Disclaimer: All facts gleaned from the filings stated hereafter are only as truthful as the petitioner. The tone of this article expresses a style of writing historically employed by America’s greatest writers and, as such, is for opinion purposes only. No intentional harm is due. Do not read if the topic of divorce (even your own) causes you emotional distress. Continue at your own risk.

The filing reads with the quiet precision of a record assembled over time, each detail placed without flourish. In the Eleventh Judicial Circuit Court of Missouri, a petition for dissolution of marriage between Emily A. Reither and Brian P. Reither was set into motion in April 17, 2026, marking the formal beginning of a process that had already unfolded in practice months earlier.

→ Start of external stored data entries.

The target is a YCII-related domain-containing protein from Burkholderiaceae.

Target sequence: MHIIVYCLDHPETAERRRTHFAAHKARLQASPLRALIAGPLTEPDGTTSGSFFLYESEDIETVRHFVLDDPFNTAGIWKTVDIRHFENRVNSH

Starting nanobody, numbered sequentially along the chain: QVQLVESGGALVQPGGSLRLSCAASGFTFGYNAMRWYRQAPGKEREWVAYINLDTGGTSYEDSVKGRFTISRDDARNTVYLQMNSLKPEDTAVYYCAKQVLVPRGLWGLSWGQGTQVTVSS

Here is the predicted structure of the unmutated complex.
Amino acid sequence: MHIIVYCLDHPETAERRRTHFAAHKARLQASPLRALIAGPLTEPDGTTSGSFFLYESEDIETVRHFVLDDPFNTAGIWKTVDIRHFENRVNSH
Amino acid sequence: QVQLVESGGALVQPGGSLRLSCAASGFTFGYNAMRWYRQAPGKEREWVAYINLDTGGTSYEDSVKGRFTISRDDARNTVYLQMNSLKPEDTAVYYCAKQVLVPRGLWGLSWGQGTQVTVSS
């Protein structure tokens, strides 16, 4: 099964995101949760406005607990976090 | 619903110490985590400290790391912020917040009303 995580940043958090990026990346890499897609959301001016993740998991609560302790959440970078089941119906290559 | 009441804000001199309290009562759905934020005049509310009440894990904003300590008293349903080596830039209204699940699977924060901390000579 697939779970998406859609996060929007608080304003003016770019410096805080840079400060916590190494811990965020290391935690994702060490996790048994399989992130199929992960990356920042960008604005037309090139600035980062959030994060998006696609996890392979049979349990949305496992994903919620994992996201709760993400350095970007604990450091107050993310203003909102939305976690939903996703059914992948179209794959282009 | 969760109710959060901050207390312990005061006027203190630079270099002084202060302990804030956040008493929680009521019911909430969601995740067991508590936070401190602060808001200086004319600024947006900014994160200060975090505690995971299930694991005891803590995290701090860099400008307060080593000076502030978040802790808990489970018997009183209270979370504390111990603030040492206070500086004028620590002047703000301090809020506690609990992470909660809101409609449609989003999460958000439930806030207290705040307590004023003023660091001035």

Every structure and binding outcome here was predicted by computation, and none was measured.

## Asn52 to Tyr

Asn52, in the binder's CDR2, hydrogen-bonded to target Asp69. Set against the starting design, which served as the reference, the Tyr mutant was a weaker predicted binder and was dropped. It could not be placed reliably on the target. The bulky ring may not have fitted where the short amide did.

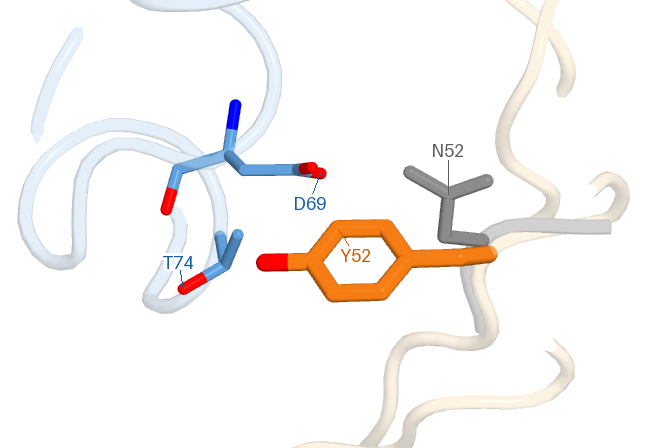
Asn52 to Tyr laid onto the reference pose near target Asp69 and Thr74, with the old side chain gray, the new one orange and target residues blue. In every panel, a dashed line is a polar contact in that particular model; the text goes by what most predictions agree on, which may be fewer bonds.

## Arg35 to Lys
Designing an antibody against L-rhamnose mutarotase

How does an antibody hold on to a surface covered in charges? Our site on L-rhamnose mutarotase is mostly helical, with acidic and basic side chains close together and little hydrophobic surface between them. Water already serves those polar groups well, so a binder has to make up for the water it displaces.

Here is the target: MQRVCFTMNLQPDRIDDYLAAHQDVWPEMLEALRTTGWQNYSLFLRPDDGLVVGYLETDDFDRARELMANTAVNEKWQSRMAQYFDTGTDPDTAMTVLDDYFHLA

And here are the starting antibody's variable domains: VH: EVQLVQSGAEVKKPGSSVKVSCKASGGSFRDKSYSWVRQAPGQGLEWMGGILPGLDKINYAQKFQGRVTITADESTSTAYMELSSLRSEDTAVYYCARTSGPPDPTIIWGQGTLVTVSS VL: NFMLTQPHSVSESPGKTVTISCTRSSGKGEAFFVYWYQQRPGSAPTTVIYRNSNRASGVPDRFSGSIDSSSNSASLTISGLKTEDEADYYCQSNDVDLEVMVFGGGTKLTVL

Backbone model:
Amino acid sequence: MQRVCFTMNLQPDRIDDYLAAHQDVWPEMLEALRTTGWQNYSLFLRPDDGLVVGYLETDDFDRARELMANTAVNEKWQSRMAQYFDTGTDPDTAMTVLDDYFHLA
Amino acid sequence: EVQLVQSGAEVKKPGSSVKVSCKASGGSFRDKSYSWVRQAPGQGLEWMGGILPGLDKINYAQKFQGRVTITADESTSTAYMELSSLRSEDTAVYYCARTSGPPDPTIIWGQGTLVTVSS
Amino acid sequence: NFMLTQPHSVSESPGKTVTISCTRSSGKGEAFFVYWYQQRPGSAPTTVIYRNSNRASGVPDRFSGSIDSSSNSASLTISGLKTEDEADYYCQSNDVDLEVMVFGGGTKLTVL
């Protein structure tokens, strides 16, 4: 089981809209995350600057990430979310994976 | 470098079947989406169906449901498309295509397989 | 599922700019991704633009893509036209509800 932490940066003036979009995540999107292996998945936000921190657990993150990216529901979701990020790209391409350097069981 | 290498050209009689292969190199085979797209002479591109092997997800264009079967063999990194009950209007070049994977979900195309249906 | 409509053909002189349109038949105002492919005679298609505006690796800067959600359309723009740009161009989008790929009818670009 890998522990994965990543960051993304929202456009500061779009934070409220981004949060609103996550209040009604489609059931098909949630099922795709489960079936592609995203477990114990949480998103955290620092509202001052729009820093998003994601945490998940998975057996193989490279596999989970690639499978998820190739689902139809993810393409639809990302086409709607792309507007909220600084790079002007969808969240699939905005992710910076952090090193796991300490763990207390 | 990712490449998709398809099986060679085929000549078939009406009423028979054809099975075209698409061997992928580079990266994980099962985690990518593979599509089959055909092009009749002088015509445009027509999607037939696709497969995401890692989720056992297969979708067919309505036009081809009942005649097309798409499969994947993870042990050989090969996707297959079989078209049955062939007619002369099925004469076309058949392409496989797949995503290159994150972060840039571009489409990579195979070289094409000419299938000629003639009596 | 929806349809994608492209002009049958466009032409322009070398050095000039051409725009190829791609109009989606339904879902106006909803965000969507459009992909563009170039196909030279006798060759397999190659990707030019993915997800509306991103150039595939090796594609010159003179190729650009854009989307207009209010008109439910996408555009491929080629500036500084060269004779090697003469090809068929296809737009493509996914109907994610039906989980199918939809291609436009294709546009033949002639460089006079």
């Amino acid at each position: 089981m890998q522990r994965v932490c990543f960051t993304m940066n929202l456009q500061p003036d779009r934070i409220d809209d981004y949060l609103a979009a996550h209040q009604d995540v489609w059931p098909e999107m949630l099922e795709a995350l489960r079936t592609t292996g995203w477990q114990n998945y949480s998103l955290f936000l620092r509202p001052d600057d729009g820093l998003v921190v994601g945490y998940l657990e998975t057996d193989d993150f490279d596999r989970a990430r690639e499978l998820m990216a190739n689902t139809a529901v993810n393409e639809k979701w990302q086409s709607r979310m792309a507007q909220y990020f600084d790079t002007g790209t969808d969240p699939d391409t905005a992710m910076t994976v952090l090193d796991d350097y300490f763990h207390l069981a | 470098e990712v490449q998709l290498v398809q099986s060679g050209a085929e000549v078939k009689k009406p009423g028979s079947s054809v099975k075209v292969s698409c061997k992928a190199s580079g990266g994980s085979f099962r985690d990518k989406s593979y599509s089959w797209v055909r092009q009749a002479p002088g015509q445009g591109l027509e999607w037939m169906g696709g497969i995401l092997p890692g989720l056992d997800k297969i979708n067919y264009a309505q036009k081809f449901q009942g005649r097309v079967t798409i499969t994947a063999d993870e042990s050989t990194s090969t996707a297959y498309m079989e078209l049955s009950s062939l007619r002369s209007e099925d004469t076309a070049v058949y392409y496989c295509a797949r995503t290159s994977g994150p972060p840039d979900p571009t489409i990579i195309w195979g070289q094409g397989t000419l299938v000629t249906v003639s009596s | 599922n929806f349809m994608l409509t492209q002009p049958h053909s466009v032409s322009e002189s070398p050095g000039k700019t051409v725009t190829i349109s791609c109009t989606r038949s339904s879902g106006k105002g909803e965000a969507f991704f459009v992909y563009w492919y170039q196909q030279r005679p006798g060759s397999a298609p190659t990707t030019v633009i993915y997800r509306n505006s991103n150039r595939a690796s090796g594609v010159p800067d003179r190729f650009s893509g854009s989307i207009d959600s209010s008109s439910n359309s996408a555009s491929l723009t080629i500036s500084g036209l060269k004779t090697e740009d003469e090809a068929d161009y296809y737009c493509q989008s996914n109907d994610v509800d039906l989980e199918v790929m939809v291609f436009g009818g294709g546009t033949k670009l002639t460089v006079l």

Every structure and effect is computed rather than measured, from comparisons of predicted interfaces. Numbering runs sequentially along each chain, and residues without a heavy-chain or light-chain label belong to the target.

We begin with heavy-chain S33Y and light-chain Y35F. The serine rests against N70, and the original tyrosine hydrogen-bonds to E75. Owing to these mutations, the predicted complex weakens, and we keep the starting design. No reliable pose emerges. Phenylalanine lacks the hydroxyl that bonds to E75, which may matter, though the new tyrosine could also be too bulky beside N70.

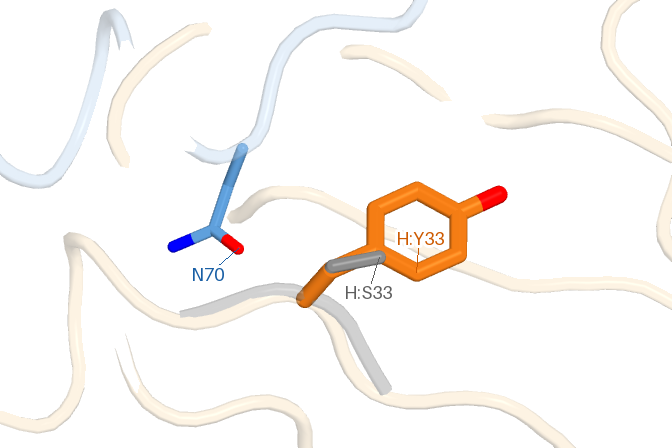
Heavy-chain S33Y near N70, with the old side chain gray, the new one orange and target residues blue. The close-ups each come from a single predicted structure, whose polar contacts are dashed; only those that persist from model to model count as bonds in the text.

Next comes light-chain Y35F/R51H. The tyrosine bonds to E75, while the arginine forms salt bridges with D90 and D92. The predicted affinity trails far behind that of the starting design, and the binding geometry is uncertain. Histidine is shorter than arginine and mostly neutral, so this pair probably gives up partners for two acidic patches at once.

Emily A. Reither, a resident of St. Charles County for the required statutory period, states that the marriage—entered into on April 13, 2019, in St. Charles—had reached a point of separation by July 31, 2025. Since then, the parties have not lived as husband and wife. The petition describes a household that has already divided in function, even as the legal framework lagged behind, waiting for this moment of formal recognition.

The filing sets out the circumstances surrounding custody, noting that the minor children have been in established care and that no other proceedings concerning custody are pending in any jurisdiction. The petitioner requests sole legal and physical custody, with visitation to be arranged by agreement. It further states that the children require support and that both parties are capable of contributing. No maintenance is sought by either party, and the petition instead turns toward an equitable division of marital property and debts, alongside the allocation of separate property to each individual.

There is also an acknowledgment of the costs of the proceeding itself. The petitioner asserts insufficient resources to meet those costs and asks that the respondent be ordered to contribute to attorney’s fees and related expenses. It is a familiar structure: custody, support, property, and the practical burdens of litigation, all set within the statutory language that governs such filings.

What emerges is less a single moment than a sequence—marriage, separation, and now formal dissolution—each step recorded in its own time. The petition does not resolve these matters; it initiates their examination within the court’s processes, where timelines lengthen and outcomes are shaped not by narrative, but by procedure.